▶ [SUPPLIED RECORDS]
++++++
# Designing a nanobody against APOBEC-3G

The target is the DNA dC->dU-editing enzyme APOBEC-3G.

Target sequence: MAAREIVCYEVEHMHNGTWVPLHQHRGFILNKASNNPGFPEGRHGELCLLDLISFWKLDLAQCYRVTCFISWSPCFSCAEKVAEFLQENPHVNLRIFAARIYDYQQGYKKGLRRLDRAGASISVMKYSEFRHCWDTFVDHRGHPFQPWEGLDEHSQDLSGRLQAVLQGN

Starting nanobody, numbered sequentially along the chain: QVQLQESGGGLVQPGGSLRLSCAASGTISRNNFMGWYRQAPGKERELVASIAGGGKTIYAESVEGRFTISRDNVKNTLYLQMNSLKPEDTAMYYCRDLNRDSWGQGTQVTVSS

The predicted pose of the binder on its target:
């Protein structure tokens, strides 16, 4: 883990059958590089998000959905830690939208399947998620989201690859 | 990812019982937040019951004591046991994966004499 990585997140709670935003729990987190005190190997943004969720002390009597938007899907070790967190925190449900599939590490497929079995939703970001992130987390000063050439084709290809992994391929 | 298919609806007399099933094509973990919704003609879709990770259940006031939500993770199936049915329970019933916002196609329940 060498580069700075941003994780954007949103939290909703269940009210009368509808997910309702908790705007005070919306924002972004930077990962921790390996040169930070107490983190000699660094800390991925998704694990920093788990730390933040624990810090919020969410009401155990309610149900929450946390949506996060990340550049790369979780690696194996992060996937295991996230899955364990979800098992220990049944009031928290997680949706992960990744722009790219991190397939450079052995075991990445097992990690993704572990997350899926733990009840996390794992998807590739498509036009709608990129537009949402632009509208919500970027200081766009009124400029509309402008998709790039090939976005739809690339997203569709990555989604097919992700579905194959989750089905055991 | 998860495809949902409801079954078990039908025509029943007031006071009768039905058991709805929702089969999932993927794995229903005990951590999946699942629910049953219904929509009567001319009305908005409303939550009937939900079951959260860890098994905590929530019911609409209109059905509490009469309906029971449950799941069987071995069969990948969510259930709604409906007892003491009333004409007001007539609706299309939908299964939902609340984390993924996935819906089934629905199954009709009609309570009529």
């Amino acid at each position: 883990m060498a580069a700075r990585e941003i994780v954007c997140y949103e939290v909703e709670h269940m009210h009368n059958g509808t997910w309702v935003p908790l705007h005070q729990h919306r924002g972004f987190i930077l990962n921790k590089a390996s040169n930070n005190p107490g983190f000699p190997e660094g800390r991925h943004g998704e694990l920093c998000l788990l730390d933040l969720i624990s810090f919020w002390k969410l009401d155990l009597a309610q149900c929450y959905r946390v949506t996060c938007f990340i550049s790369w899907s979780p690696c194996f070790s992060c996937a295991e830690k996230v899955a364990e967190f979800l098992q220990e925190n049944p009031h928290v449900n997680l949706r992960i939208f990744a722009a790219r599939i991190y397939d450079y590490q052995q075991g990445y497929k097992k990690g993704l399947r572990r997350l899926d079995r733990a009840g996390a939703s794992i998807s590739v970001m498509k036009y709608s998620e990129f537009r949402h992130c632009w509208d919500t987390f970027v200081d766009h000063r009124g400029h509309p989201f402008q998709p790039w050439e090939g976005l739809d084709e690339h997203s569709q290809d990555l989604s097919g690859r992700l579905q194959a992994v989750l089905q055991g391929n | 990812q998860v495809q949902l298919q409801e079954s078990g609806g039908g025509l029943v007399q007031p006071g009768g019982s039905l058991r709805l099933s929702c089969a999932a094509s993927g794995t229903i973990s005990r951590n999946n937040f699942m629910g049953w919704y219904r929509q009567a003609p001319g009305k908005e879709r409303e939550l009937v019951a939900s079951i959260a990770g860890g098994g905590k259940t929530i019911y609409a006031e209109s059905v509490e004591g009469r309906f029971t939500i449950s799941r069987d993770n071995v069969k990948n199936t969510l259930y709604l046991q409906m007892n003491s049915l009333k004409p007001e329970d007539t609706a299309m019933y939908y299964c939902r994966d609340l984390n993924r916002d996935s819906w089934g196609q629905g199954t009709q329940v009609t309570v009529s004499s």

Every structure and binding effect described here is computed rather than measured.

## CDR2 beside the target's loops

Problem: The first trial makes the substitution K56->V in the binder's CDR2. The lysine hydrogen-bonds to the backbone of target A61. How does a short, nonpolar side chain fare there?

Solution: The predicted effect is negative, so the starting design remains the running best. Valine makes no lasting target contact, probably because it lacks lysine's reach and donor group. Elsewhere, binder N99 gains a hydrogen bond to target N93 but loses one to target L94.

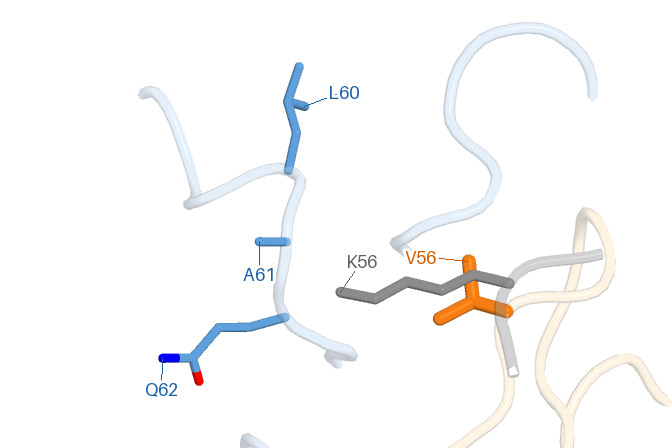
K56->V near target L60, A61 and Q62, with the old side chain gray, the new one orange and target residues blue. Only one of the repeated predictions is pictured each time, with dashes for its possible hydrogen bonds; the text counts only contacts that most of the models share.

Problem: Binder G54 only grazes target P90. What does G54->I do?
++++++
▶ [WHAT YOU WILL DO] Only the lines from the first line of the material above through the line that contains "The predicted pose" should be quoted, each one exactly.

▶ [EXERCISE RESULT]
# Designing a nanobody against APOBEC-3G

The target is the DNA dC->dU-editing enzyme APOBEC-3G.

Target sequence: MAAREIVCYEVEHMHNGTWVPLHQHRGFILNKASNNPGFPEGRHGELCLLDLISFWKLDLAQCYRVTCFISWSPCFSCAEKVAEFLQENPHVNLRIFAARIYDYQQGYKKGLRRLDRAGASISVMKYSEFRHCWDTFVDHRGHPFQPWEGLDEHSQDLSGRLQAVLQGN

Starting nanobody, numbered sequentially along the chain: QVQLQESGGGLVQPGGSLRLSCAASGTISRNNFMGWYRQAPGKERELVASIAGGGKTIYAESVEGRFTISRDNVKNTLYLQMNSLKPEDTAMYYCRDLNRDSWGQGTQVTVSS

The predicted pose of the binder on its target:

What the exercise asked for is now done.